Mind you at the end of the week, my new bathroom and the addition of a shower was very nice, gleaming in red and white so I suppose it had been worth it.
After the 3rd or 4th day of being ill I settled down to letting it wash over me and move through it. With large doses of vitamin C and drinking hot lemon juice with manuka honey to ease the throat I got down to mulling over the uses of being laid up for a short while. At first all I can think is that it is an annoying situation. I don’t get colds or virus' very much. Maybe once a year and sometimes not that often.
Of course my cold is nothing compared to many people with debilitating illnesses and problems, but I do believe that things we experience all come with something to learn whether it be patience, forbearance, acceptance, surrender or maybe to fight, to find strength, to say no - this is not acceptable. I have been fortunate not to have life threatening problems to deal with although I have experienced ill health that has been long and drawn out before. In my 30s I suffered with post viral syndrome which was diagnosed as ME for a while, although I eventually got better after a couple years. You would think with that alone I might have become more patient.
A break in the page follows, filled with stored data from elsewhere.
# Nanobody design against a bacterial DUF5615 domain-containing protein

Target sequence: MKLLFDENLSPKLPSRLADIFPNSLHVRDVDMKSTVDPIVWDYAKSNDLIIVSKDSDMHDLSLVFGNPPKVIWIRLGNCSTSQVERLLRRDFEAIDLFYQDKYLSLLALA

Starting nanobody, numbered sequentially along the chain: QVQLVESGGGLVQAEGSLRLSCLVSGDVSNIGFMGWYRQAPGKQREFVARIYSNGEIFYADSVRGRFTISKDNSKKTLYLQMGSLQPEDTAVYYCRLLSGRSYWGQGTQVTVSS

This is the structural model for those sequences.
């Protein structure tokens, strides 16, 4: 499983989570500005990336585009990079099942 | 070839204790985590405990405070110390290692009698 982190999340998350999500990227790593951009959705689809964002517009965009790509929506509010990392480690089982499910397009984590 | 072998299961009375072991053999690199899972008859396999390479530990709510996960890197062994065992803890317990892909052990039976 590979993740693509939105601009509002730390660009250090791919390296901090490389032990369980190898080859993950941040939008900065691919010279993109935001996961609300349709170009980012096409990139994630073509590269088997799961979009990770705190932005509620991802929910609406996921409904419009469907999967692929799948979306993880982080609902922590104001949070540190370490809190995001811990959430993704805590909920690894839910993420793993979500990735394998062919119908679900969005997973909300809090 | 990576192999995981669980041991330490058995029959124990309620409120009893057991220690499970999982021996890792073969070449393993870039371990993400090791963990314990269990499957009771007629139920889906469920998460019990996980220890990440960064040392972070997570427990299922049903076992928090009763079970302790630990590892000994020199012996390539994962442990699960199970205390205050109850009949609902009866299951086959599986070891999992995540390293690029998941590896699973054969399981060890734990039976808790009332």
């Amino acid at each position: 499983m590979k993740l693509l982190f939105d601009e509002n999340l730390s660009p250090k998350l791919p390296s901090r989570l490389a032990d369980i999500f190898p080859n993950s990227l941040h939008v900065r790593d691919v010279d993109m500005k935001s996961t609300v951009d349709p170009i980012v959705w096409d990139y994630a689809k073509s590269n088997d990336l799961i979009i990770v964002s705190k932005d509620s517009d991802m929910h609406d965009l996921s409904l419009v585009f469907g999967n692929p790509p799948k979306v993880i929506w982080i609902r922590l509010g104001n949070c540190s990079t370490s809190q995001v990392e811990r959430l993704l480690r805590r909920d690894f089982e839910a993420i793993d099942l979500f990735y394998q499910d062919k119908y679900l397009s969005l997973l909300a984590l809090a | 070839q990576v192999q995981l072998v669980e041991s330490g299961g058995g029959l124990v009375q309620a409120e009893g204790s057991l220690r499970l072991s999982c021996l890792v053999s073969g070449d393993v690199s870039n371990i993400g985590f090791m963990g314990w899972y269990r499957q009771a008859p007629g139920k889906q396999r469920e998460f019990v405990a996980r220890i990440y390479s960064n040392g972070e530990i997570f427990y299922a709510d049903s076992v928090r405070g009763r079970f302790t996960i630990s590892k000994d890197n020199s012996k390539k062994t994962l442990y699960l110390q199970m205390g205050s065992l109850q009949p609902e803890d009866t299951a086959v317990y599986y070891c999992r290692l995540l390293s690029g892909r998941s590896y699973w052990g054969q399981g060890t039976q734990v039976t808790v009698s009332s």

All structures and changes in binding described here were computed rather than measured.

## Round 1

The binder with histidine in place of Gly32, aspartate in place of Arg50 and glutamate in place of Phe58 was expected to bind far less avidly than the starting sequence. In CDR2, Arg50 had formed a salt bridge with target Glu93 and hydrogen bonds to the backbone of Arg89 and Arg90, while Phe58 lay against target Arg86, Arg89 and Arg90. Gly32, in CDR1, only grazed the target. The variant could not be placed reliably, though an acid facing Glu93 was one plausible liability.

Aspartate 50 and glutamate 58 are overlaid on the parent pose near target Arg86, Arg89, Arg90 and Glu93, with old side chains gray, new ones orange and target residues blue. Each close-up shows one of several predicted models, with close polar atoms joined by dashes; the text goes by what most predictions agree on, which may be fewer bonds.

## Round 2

And I do think that I did gain some perspective during that time.
My 3 pregnancies were not particularly comfortable either. Each one getting progressively worse until my 3rd one I was ill throughout all of it from suffering with sickness morning, noon and night, the softening of my pelvis to the extent that I walked with a stick or not at all, and the most painful piles that prevented me sitting comfortably. (add that to the fact that I couldn’t sleep lying down and had to sit up, you can imagine my sleepless, painful 9 months turned me into a bit of a deranged zombie begging to be induced early. I was also in pain in my stomach a great deal. A couple of weeks after the birth it turned out I had gall stones too which had been causing the pain (Hah! - to the doctors who told me it was all in the mind!!).
But this isn’t meant to be a list of 'Illnesses I have Suffered' rather than to just mention that I have had some discomfort in my life and can speak from experience of how I have come to view these experiences.
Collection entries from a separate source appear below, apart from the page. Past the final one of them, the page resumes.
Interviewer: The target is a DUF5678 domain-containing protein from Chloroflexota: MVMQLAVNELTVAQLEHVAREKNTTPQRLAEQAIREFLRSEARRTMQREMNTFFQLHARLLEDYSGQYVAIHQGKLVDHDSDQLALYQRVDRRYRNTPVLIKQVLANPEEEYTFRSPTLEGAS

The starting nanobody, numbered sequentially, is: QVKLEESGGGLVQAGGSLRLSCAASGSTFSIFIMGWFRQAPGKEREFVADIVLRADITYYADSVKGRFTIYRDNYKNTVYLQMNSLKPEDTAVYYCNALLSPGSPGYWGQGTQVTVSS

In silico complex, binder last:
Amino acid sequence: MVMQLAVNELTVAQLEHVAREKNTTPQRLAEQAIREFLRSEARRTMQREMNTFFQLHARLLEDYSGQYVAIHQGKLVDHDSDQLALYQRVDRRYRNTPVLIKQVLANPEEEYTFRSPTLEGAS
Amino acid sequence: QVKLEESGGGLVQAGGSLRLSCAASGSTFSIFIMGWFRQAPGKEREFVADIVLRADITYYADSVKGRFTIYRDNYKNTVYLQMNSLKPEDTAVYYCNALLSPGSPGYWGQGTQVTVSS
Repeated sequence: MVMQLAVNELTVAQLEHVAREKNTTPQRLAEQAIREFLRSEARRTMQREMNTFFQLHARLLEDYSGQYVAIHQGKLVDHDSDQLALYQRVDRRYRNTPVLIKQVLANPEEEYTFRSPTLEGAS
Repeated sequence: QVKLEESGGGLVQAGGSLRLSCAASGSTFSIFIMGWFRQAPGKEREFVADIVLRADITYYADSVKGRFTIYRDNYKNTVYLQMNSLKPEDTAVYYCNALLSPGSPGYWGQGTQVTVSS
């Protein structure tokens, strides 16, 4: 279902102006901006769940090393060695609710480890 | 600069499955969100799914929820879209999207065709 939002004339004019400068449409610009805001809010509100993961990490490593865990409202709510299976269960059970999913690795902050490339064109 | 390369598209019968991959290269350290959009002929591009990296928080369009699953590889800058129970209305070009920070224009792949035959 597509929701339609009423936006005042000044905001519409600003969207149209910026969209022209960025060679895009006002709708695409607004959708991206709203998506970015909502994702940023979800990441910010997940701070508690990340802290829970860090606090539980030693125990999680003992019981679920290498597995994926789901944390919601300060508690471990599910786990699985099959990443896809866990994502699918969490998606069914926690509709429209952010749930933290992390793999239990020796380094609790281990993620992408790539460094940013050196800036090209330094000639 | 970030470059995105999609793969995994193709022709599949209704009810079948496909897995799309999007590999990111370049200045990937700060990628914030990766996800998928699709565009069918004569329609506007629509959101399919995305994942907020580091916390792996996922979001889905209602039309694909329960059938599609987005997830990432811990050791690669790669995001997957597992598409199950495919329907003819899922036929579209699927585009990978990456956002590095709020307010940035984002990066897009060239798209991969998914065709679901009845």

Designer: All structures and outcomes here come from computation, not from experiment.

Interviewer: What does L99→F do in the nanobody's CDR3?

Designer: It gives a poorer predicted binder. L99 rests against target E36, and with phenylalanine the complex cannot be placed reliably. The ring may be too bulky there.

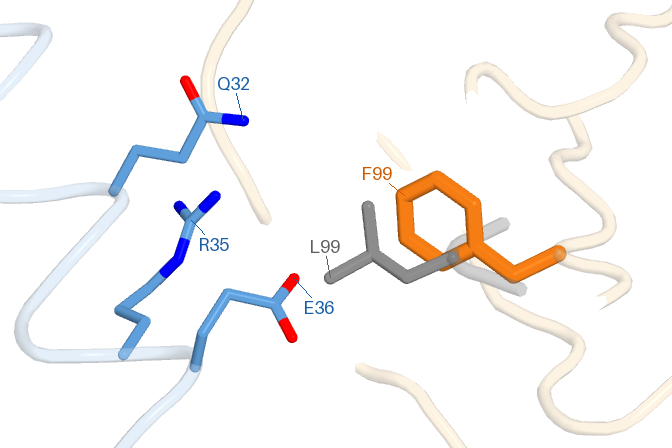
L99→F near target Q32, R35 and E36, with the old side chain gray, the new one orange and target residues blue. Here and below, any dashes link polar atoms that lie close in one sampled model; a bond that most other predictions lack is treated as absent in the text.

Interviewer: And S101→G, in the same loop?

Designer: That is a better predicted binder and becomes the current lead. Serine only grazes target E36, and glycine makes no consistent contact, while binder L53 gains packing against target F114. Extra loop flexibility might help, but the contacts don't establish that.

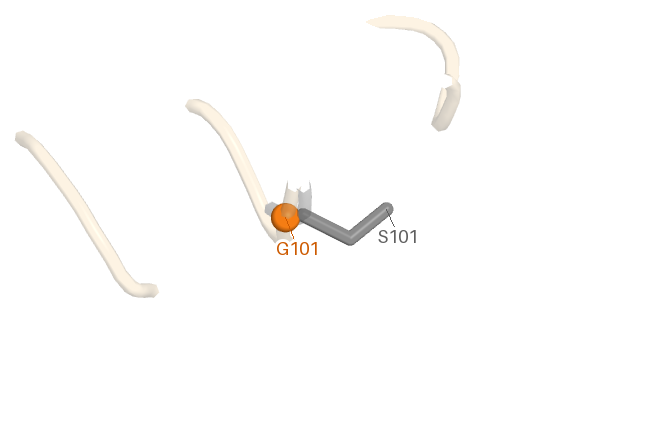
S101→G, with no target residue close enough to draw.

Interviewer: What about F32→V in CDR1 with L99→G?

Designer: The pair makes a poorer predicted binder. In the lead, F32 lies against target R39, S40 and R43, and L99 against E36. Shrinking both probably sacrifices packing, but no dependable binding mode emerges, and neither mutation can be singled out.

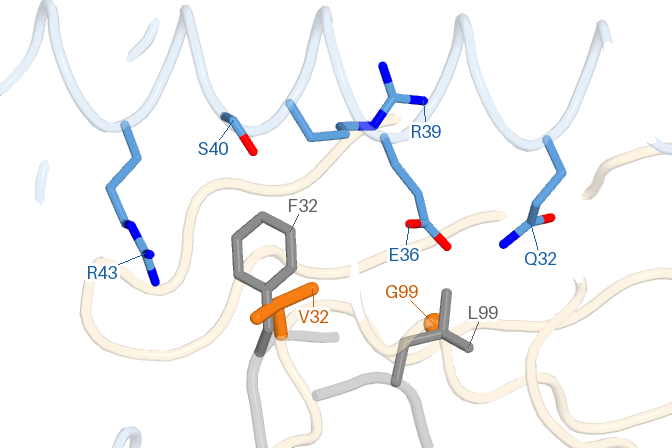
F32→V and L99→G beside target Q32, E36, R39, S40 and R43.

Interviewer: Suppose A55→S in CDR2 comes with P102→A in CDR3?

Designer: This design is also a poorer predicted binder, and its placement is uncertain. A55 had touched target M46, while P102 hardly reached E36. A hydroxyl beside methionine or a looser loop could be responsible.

And what I have found is that each time - whether it is a short snuffle or something that extends over a period of time, I am not someone who can surrender willingly at first. I resist and push against it. Until the time comes sooner or later that I must accept it is there. I have it. I must go through it.
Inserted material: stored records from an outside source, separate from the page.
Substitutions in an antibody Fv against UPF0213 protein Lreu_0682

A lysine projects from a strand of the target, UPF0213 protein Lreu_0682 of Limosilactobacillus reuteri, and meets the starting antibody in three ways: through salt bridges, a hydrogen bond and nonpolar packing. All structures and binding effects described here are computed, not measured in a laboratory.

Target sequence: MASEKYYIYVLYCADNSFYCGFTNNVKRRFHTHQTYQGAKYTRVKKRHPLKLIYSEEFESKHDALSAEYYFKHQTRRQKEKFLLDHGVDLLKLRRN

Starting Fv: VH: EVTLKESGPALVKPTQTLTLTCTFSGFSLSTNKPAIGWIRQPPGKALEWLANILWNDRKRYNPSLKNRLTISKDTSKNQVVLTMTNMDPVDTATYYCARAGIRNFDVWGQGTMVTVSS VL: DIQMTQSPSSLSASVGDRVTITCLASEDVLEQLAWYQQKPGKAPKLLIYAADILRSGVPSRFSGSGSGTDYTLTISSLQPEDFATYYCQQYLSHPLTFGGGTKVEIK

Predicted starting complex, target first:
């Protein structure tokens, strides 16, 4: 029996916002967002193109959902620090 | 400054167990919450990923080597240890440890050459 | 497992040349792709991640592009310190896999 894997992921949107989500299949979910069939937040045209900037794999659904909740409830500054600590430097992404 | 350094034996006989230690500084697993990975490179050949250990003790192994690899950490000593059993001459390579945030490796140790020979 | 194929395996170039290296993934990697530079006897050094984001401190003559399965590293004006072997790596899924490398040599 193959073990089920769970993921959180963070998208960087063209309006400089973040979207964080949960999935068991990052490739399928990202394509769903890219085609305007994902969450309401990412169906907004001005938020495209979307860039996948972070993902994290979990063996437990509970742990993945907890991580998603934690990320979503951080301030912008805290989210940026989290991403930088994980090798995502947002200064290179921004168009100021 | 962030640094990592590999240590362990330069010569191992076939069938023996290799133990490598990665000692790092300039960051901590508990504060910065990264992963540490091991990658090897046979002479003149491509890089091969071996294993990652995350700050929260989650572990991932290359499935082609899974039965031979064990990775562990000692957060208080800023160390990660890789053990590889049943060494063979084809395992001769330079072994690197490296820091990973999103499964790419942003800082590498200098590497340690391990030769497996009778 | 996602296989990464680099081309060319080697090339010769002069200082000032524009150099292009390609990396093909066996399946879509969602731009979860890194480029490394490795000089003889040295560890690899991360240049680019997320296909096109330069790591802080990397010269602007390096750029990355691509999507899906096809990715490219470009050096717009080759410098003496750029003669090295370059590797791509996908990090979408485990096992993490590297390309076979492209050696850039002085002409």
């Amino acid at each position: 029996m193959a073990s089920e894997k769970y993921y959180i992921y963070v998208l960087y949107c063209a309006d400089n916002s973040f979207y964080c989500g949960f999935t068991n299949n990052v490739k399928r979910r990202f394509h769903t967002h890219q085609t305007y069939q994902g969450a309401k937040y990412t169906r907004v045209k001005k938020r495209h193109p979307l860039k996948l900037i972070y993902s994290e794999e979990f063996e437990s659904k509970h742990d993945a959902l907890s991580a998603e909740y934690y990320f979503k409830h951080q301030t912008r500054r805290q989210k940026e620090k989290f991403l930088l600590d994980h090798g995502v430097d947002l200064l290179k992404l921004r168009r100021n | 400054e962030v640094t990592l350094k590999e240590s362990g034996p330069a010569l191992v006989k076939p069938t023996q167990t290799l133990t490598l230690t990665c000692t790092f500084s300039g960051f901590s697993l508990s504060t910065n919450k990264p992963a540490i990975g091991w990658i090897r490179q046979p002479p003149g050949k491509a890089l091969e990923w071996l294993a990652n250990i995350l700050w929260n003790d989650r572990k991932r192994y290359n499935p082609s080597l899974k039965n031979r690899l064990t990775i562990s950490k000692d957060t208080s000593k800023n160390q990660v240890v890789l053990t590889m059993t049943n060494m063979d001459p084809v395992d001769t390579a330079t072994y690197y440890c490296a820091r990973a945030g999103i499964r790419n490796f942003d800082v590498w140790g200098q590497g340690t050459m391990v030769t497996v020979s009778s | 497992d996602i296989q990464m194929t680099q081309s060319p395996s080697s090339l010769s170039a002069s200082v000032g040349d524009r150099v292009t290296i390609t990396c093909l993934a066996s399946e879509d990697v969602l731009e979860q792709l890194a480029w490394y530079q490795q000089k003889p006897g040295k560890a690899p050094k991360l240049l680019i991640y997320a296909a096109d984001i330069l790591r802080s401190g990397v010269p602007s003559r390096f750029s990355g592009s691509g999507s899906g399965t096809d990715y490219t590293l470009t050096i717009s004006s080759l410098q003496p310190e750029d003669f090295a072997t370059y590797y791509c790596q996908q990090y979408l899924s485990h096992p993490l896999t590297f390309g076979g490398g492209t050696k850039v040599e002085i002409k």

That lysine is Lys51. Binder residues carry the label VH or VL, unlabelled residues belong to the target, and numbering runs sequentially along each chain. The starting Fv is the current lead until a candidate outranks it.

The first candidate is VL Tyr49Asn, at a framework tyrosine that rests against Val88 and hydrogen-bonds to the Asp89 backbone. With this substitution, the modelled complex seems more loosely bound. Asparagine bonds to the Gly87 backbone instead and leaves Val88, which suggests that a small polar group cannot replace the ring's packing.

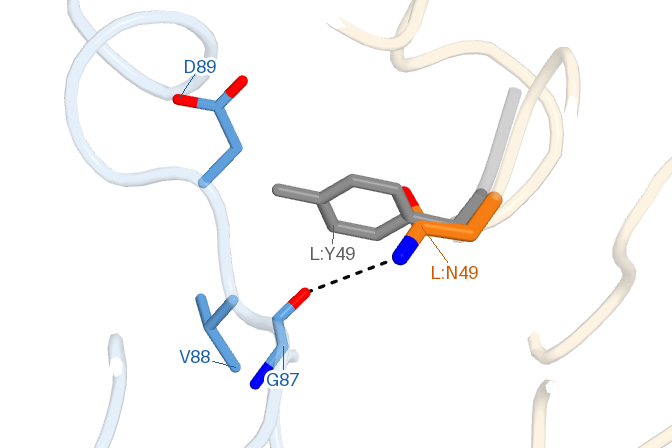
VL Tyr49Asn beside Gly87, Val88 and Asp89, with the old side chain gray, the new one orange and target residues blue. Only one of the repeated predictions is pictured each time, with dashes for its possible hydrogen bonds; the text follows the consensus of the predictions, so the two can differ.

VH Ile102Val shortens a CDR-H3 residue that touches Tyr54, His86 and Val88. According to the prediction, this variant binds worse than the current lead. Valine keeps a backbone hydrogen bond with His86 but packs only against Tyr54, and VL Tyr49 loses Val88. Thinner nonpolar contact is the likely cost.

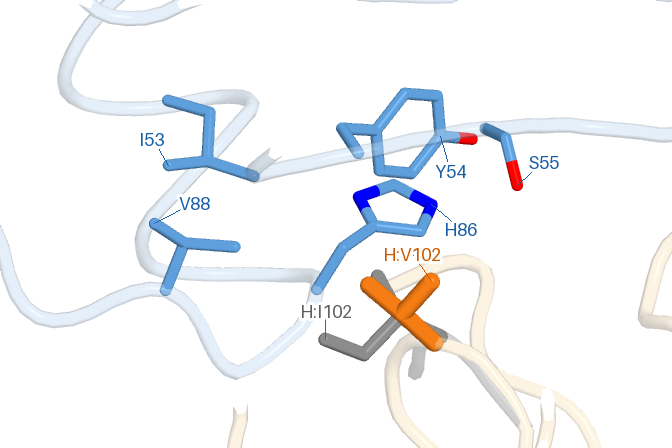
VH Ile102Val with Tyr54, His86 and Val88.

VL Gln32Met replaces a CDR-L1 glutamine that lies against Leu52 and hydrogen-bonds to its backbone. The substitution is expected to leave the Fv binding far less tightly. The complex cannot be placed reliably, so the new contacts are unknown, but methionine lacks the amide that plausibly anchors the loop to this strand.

The benefits to me are that I do eventually get to rest. Maybe I have been doing too much and needed this time. I have been known to ignore the messages and the universe may have to slap me in the face to get my attention! Maybe I am not looking at other things in my life that need addressing and this enforced rest allows me to think and consider more as my mind is occupied by thoughts rather than what I must do next.
Maybe it also means that I realise that sometimes my body is not completely under my control and that I need to honour it more. Listen to the signals and messages. Love it and look after it with foods and treatments that show I appreciate my body and its wonders. (though during the snuffles I'm afraid I do try to bribe it with chocolate!)
I've also come to appreciate that the odd cold or sniffle is boosting my immune system. Building up a body that may find it has more fighting power against any more serious bouts of flu or virus infections that are ahead.
So eventually I gave in.
I took a few days off work. Slept on the sofa for a day or two until the building work was done. Threw open the windows to let the paint smell out (and the fresh air in) and left the unread books on the coffee table until my head stopped pounding, and I had enough interest and no eye strain to write this blog post..... Sniff.